– Тут, где мы сейчас находимся.
– Я не знаю отнюдь, где мы находимся.
– Ильязд, – закричал Триодин в бешенстве, – довольно валять дурака, понимаете, довольно! В течение года вы могли баловаться, но теперь довольно. Не доводите меня, худо будет!
– Я валяю дурака? Я прикидываюсь дурачком? Я разыгрываю белогвардейца? Я пою в церкви? Это я, быть может?

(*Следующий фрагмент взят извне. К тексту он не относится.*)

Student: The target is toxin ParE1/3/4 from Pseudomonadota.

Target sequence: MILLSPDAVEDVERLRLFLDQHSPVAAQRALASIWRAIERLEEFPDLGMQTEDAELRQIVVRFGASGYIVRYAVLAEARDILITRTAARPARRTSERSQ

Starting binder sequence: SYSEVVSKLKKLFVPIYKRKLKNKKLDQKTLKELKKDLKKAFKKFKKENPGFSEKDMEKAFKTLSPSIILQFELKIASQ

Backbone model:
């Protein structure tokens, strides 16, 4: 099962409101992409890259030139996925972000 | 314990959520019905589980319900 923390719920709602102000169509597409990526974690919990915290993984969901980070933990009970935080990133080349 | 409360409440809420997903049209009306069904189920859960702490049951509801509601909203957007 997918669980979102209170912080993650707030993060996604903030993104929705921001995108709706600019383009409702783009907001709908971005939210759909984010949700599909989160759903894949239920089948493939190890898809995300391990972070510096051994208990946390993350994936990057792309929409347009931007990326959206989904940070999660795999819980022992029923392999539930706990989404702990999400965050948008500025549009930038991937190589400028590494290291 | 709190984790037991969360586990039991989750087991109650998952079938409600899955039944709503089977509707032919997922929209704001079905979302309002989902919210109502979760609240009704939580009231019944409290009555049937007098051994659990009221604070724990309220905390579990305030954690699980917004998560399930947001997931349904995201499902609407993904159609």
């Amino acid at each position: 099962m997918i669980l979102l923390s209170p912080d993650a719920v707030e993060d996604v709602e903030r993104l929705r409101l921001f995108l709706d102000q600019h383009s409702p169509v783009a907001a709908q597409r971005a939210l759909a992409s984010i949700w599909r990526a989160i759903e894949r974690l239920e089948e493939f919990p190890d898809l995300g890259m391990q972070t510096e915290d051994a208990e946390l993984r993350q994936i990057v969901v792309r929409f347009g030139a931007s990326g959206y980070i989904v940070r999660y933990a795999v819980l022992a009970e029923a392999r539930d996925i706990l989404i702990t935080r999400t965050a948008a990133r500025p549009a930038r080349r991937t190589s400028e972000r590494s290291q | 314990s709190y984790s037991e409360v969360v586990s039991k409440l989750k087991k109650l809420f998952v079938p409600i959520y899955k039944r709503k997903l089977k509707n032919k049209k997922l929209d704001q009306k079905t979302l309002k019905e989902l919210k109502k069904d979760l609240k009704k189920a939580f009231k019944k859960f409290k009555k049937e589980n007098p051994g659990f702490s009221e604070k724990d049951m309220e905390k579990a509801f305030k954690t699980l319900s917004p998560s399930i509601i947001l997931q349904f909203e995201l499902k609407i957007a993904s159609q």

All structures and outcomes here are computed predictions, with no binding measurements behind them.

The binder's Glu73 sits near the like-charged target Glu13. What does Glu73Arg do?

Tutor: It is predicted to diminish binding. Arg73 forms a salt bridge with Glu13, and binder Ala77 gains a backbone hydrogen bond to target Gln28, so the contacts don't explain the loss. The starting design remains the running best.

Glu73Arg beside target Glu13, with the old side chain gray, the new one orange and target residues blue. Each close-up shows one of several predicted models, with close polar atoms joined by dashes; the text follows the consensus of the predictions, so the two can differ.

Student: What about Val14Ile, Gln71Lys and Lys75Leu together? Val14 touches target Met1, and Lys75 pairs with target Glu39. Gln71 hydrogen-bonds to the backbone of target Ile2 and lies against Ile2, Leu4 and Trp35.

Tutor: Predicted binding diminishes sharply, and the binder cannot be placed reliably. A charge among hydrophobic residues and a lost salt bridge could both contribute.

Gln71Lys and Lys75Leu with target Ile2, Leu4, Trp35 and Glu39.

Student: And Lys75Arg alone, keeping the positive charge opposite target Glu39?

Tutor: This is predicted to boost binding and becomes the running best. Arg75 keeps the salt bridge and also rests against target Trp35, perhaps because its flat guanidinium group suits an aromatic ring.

– Да вы, вы валяете дурака. Если я прикидываюсь, вы сами знаете почему, ради той знаменитой ночи. Но довольно. Вы не знаете, где вы находитесь?
– Не знаю.
– Странно для такого старого стамбулжанина. Но ничего. Вы не видели турецких отрядов?
– Нет.
– Вы здесь давно?
– С вечера.
– Отлично. Если появится Синейшина, не думайте его задерживать. Он непременно пройдет тут. Мы ему готовим мешок. Прощайте. До встречи в Софии.
– Триодин, оставьте кого-нибудь на моем месте, я бегу с вами.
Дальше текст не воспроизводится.